Required work:
Whenever a line in the entries below includes the string "complex", count that line. Report the total alone.

Provided data section start

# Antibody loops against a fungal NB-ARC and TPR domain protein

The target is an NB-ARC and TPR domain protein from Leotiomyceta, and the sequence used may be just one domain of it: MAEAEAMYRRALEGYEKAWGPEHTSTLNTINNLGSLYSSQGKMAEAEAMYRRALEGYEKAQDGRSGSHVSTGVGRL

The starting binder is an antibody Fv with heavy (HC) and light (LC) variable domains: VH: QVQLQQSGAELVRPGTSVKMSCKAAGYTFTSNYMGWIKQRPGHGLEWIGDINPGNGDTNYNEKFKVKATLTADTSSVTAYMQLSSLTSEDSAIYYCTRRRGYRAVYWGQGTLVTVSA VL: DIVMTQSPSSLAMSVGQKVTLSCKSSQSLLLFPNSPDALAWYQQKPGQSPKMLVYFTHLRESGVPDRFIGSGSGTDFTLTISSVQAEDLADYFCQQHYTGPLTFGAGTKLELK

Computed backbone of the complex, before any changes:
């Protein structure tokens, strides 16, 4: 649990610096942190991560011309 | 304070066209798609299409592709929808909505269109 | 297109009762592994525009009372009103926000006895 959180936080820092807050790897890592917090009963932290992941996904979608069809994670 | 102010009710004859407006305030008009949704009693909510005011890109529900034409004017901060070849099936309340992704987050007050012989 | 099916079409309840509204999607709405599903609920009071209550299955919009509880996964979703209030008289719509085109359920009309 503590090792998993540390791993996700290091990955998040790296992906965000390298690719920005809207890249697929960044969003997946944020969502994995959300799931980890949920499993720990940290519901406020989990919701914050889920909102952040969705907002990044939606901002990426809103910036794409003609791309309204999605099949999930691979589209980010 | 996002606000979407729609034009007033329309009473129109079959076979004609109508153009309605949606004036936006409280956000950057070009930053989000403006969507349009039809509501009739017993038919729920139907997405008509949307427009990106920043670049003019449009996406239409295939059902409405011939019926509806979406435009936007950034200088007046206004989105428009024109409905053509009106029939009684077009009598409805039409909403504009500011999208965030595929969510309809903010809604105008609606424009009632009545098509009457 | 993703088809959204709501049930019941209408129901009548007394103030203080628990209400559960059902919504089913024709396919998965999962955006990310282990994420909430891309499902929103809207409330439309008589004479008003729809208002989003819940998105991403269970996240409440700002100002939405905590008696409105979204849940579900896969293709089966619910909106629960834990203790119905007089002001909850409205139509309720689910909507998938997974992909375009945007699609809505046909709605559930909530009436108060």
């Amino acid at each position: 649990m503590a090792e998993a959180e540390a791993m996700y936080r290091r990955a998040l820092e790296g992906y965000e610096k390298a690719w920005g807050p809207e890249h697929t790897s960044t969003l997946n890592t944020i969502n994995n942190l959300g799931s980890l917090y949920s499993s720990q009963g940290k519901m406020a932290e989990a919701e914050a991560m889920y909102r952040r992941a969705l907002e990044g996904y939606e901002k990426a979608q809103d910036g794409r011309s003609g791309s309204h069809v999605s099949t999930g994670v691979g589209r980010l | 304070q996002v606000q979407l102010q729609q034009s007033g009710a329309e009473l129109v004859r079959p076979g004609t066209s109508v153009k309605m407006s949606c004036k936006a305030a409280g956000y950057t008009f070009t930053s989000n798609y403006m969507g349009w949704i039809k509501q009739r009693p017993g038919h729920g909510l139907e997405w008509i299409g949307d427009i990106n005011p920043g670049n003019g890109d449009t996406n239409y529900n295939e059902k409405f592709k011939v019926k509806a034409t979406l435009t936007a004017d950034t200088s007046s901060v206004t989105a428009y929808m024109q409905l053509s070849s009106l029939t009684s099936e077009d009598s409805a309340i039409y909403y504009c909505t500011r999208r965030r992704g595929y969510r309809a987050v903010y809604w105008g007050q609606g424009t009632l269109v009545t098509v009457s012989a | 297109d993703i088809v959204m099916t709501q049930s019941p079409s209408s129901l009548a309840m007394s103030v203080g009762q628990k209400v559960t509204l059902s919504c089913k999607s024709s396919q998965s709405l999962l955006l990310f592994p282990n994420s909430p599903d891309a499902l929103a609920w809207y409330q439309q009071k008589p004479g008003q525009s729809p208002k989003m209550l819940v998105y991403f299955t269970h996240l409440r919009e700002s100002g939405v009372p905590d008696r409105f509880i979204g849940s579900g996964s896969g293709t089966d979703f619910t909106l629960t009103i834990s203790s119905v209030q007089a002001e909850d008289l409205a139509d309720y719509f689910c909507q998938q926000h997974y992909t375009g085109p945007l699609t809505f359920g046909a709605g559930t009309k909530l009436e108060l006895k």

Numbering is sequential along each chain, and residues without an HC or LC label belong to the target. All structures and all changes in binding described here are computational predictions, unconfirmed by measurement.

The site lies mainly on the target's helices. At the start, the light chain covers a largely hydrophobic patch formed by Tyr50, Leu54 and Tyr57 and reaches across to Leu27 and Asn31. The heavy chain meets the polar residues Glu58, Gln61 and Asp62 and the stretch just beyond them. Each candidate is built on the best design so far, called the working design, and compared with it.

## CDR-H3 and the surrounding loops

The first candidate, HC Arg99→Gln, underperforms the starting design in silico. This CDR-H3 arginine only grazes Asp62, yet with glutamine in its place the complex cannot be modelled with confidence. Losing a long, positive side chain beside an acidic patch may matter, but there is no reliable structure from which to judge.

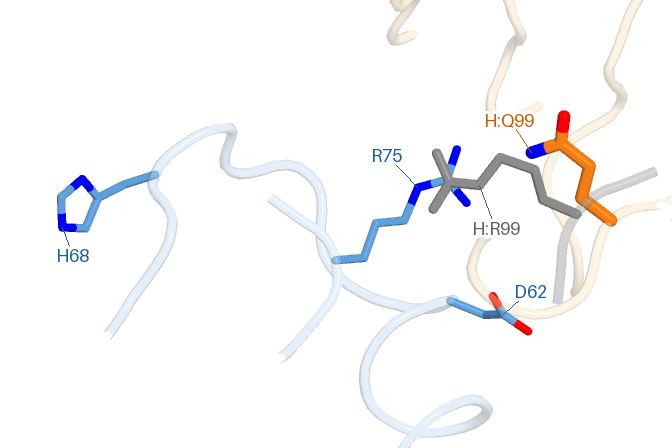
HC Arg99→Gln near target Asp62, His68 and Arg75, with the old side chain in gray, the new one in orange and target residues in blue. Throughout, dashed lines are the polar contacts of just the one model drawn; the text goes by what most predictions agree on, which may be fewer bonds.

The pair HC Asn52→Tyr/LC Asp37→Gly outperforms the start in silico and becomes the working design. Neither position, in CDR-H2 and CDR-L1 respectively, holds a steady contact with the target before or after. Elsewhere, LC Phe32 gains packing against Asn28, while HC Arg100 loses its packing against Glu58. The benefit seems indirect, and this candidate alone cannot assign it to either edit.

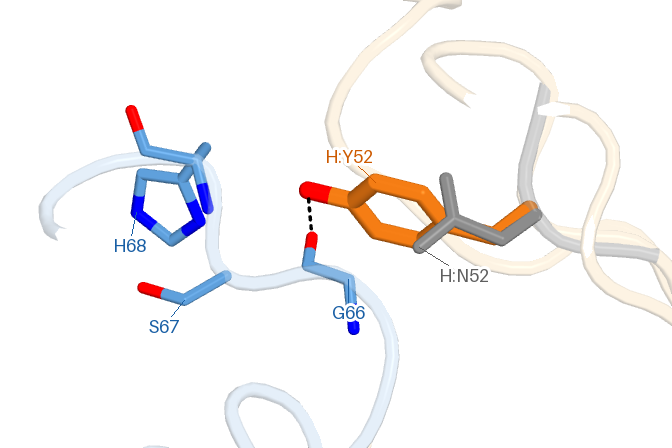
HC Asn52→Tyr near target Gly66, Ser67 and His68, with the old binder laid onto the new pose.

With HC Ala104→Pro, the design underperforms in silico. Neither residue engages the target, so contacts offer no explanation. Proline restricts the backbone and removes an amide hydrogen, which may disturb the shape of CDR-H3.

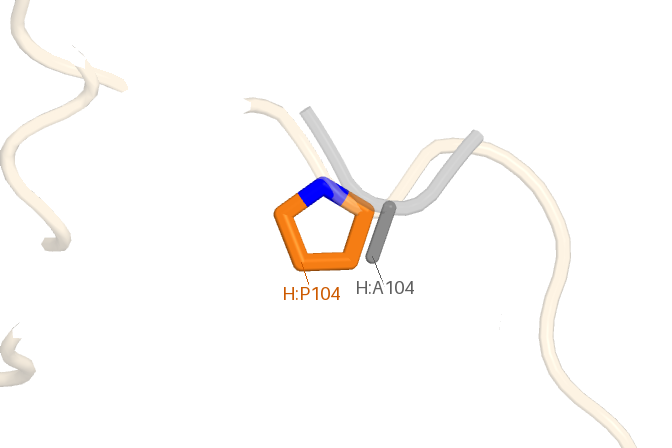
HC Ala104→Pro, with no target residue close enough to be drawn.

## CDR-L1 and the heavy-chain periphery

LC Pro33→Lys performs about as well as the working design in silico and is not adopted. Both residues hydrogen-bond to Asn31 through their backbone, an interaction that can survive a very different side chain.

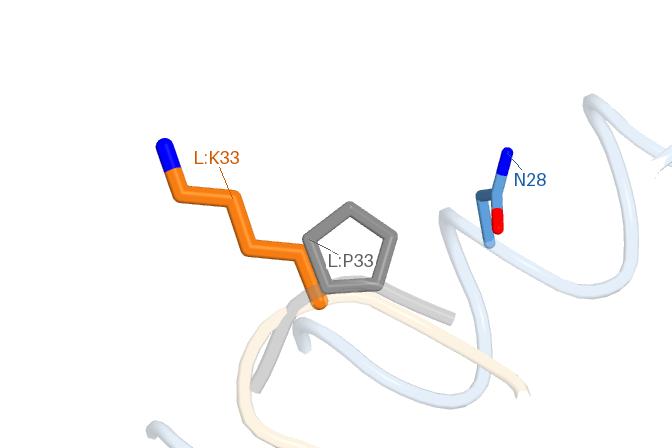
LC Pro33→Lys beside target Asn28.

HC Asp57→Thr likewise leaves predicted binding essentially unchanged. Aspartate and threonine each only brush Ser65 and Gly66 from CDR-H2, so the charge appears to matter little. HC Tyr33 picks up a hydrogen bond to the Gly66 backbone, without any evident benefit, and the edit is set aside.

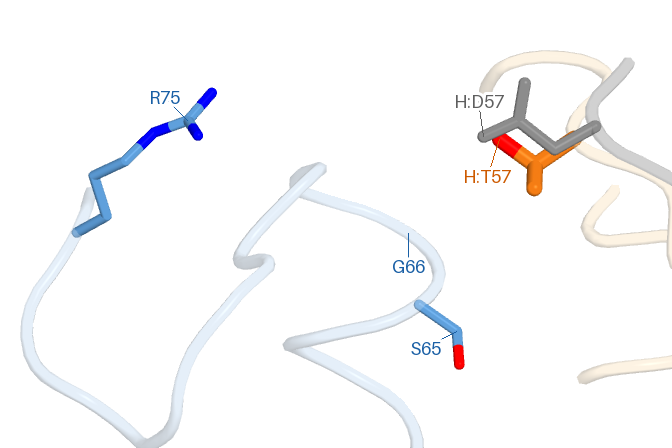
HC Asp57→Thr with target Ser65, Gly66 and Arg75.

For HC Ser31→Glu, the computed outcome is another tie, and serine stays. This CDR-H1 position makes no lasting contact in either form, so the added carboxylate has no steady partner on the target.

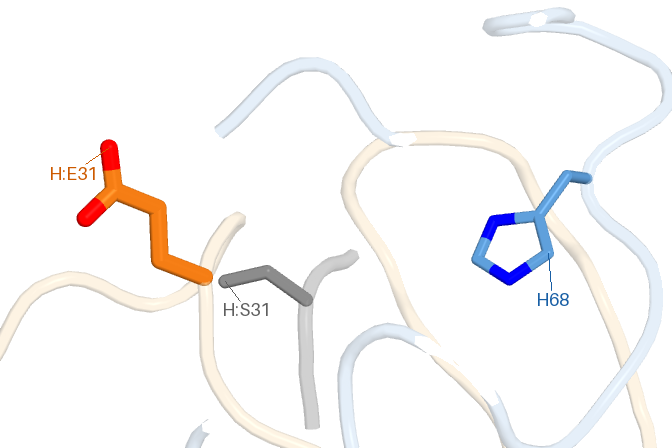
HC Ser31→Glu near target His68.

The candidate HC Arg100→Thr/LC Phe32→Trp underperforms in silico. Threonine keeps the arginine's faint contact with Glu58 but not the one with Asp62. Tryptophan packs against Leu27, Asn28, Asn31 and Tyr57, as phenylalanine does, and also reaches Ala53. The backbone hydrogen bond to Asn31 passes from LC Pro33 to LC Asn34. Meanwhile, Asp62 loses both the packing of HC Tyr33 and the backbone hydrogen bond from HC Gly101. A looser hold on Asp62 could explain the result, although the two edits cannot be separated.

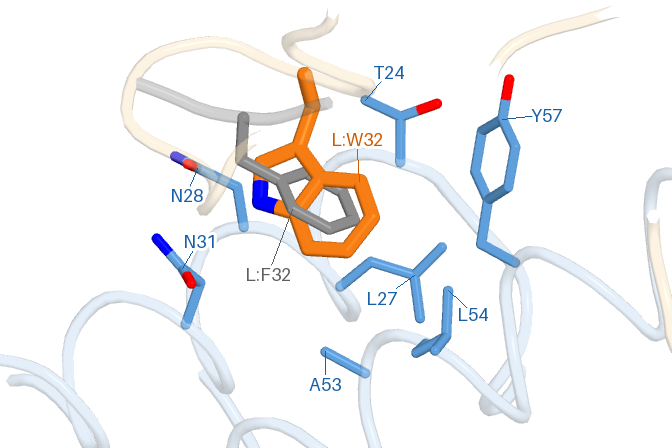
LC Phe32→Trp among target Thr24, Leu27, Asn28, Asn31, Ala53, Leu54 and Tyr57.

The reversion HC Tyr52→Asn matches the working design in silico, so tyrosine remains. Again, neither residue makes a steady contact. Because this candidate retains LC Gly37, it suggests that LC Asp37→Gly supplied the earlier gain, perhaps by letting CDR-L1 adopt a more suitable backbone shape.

Provided data section end

Exercise result:
2